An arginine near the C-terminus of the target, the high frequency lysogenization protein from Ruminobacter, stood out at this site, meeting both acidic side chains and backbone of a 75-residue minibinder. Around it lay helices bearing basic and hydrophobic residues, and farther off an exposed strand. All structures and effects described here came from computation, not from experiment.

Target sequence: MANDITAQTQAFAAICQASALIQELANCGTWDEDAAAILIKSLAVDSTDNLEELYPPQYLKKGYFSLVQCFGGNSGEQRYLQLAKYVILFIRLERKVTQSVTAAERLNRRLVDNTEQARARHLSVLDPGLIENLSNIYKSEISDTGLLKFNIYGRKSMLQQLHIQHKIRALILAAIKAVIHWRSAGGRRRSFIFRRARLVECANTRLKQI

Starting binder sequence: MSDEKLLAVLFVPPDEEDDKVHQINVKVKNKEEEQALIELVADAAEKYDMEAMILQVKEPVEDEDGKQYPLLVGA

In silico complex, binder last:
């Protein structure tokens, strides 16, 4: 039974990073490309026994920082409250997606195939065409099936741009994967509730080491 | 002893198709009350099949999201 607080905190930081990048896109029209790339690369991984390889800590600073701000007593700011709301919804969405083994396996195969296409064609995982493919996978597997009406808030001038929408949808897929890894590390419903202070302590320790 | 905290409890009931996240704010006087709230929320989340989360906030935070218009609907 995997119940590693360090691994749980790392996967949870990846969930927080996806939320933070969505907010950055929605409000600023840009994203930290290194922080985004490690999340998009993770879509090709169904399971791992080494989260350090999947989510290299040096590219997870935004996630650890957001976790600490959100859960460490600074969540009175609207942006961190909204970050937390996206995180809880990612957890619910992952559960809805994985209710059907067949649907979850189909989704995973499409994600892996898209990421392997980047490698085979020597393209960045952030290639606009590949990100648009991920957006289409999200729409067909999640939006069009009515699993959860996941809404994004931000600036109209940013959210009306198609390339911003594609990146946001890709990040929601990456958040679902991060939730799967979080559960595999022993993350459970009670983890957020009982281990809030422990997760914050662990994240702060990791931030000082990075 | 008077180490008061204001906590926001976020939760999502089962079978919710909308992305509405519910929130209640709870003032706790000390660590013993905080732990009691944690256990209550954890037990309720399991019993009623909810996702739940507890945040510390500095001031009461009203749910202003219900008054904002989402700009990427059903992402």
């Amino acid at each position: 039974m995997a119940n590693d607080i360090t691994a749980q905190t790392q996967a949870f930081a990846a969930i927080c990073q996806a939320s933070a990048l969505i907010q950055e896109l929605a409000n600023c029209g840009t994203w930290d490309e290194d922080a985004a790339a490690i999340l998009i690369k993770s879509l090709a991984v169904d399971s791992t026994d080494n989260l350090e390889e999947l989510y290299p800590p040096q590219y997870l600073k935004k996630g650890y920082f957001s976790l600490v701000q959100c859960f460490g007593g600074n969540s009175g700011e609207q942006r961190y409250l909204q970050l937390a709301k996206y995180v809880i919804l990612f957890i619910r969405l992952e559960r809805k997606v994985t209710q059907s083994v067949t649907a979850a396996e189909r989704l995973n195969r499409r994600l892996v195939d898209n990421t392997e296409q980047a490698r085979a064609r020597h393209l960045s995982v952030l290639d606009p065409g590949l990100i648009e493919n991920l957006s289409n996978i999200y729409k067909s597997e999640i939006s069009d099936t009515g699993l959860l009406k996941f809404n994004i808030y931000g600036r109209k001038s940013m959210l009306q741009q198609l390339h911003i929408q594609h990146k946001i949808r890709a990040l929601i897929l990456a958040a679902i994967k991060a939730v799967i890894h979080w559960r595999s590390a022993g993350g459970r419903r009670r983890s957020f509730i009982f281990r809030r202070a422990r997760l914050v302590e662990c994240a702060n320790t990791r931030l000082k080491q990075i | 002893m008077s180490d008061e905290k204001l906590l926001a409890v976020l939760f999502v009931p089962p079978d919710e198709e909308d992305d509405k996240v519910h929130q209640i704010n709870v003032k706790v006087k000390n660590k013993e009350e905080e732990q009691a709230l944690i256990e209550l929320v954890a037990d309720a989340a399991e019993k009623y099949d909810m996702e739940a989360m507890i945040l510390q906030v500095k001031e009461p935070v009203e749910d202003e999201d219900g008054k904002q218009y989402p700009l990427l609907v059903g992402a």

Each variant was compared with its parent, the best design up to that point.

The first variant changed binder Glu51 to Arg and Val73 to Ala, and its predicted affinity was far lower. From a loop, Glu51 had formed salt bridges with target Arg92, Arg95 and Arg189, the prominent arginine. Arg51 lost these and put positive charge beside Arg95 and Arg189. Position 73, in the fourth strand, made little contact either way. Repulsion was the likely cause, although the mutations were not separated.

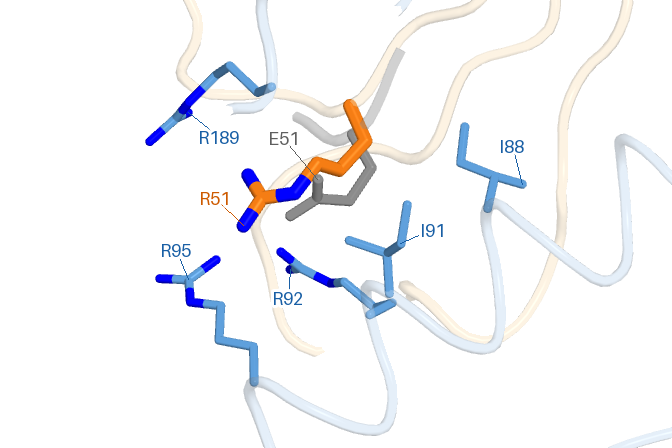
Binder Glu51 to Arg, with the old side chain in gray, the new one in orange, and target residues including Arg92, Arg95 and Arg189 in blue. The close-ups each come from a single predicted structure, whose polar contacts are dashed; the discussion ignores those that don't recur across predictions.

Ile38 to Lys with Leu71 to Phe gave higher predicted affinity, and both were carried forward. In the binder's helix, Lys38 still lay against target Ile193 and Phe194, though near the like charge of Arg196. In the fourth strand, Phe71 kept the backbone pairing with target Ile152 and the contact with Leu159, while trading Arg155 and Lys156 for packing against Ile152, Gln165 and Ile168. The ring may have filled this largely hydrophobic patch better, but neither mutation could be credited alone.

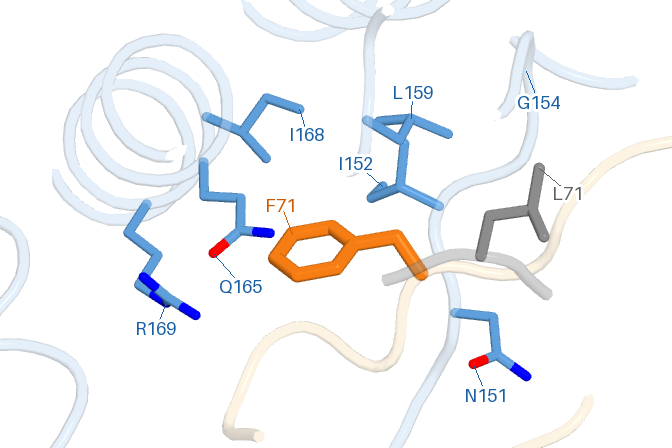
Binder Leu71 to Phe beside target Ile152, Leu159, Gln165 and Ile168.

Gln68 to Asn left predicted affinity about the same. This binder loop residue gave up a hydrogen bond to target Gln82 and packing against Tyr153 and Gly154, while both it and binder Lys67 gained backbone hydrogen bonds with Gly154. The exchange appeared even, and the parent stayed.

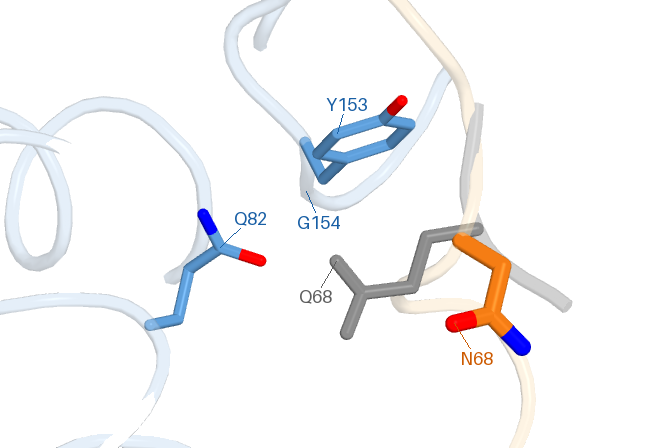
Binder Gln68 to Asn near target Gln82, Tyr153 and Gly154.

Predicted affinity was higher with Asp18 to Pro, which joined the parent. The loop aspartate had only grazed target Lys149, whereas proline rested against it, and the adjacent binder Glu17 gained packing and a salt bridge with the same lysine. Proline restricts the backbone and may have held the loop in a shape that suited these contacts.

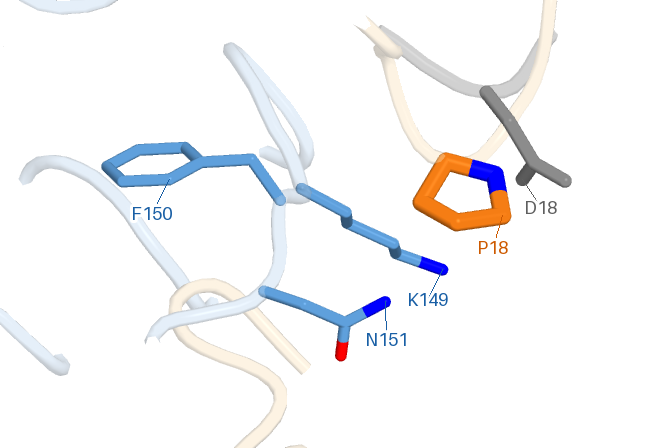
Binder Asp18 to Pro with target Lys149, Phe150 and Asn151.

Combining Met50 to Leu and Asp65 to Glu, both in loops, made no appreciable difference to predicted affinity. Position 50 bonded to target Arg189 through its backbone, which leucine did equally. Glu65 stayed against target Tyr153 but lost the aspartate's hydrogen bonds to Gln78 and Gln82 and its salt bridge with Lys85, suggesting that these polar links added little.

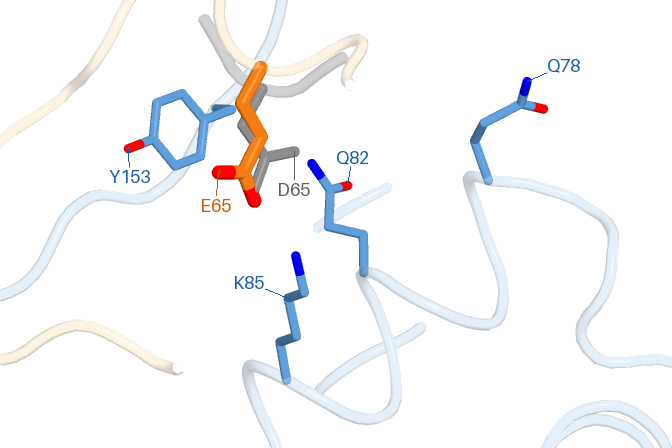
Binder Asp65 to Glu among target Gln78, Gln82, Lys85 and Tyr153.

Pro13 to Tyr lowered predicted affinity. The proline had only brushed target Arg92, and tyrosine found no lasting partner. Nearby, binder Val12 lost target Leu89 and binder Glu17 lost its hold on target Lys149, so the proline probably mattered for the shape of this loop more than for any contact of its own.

################

Your objective:
Within the listing above, extract exactly the lines that run from the one containing "Each variant was" through the one containing "Binder Leu71 to", excluding any pictures.

Written answer:
Each variant was compared with its parent, the best design up to that point.

The first variant changed binder Glu51 to Arg and Val73 to Ala, and its predicted affinity was far lower. From a loop, Glu51 had formed salt bridges with target Arg92, Arg95 and Arg189, the prominent arginine. Arg51 lost these and put positive charge beside Arg95 and Arg189. Position 73, in the fourth strand, made little contact either way. Repulsion was the likely cause, although the mutations were not separated.

Binder Glu51 to Arg, with the old side chain in gray, the new one in orange, and target residues including Arg92, Arg95 and Arg189 in blue. The close-ups each come from a single predicted structure, whose polar contacts are dashed; the discussion ignores those that don't recur across predictions.

Ile38 to Lys with Leu71 to Phe gave higher predicted affinity, and both were carried forward. In the binder's helix, Lys38 still lay against target Ile193 and Phe194, though near the like charge of Arg196. In the fourth strand, Phe71 kept the backbone pairing with target Ile152 and the contact with Leu159, while trading Arg155 and Lys156 for packing against Ile152, Gln165 and Ile168. The ring may have filled this largely hydrophobic patch better, but neither mutation could be credited alone.

Binder Leu71 to Phe beside target Ile152, Leu159, Gln165 and Ile168.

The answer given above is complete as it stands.